Data excerpts
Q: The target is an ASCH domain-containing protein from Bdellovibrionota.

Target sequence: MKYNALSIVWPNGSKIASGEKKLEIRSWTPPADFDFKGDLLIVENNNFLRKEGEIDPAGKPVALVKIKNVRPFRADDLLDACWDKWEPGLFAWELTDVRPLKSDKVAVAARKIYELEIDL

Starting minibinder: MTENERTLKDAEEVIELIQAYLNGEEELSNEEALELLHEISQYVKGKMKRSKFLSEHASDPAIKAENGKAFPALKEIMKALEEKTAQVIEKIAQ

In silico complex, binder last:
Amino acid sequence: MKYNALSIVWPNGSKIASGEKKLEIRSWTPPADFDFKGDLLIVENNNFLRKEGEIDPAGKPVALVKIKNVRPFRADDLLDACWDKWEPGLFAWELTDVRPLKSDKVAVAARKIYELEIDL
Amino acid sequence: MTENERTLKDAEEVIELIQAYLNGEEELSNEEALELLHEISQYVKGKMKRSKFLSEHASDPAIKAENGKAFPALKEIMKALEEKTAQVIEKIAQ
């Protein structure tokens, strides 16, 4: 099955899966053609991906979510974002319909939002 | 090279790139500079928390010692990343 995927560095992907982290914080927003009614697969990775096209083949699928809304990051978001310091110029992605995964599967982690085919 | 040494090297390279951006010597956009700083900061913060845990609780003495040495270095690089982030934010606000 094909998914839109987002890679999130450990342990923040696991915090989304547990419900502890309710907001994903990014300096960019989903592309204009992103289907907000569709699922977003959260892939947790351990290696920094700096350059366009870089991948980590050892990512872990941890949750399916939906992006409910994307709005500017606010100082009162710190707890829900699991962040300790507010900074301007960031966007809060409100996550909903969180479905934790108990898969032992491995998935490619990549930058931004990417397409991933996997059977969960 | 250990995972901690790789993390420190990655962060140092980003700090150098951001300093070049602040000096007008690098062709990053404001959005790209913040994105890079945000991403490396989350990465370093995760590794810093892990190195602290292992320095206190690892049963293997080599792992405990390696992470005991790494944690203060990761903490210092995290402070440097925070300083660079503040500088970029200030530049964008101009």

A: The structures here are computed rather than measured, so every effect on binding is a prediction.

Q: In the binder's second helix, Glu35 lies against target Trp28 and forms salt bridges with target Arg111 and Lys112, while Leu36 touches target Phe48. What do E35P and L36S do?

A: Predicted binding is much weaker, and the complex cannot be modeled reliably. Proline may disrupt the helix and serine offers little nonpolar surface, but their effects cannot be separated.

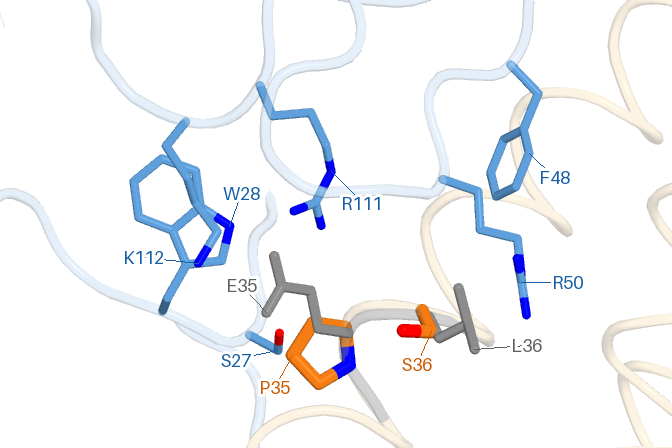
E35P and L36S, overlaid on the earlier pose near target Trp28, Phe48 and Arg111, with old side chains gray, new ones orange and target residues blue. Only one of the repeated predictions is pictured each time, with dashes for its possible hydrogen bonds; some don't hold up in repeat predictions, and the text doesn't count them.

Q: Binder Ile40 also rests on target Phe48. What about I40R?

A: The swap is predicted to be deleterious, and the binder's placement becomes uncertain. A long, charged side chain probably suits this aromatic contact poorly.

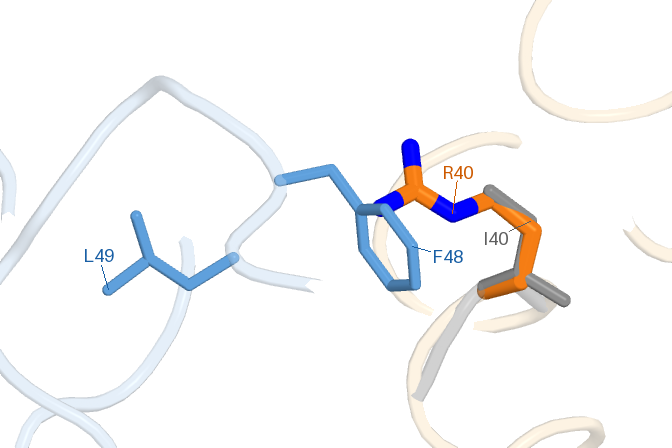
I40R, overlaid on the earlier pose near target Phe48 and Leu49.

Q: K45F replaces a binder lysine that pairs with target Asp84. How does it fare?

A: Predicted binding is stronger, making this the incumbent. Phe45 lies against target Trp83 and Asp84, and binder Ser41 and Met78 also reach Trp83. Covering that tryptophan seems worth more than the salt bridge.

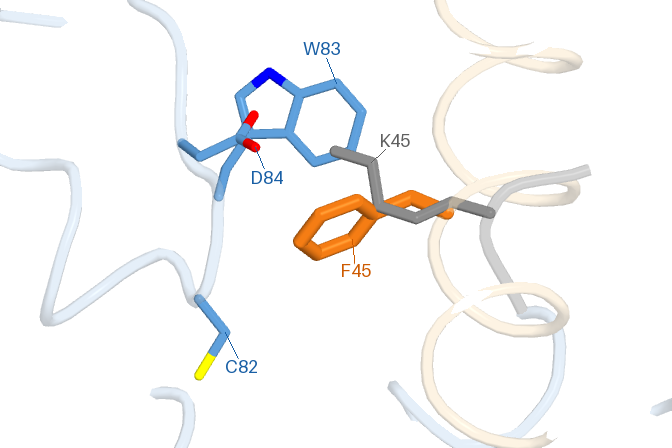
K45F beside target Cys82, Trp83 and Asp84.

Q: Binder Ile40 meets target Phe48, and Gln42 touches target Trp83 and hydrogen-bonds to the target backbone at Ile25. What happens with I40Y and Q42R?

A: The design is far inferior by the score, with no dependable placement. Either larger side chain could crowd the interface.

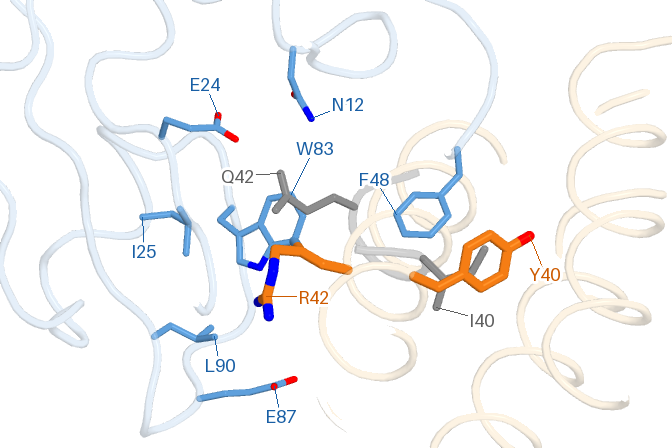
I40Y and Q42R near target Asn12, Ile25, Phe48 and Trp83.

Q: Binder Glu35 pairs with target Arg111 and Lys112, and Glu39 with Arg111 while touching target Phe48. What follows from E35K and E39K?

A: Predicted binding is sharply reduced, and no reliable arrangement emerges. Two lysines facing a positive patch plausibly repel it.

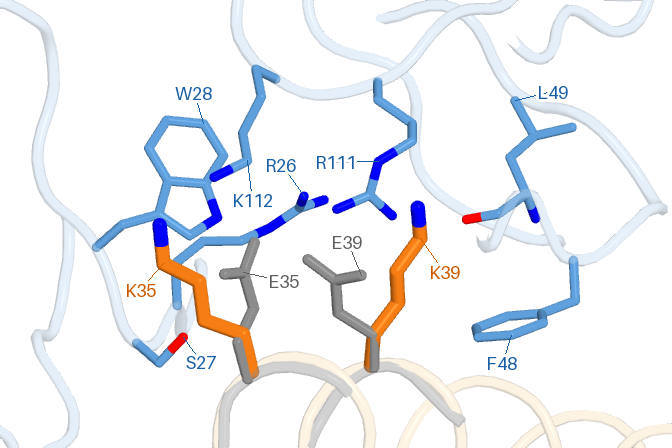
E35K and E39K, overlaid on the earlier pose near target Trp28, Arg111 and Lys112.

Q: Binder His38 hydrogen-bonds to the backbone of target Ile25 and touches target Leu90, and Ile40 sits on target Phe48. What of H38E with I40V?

**PROMPT**.
Please return, without any change, the lines from the line containing "A: Predicted binding is sharply" through the last line of the entries, dropping the pictures.

**FINISHED TASK**.
A: Predicted binding is sharply reduced, and no reliable arrangement emerges. Two lysines facing a positive patch plausibly repel it.

E35K and E39K, overlaid on the earlier pose near target Trp28, Arg111 and Lys112.

Q: Binder His38 hydrogen-bonds to the backbone of target Ile25 and touches target Leu90, and Ile40 sits on target Phe48. What of H38E with I40V?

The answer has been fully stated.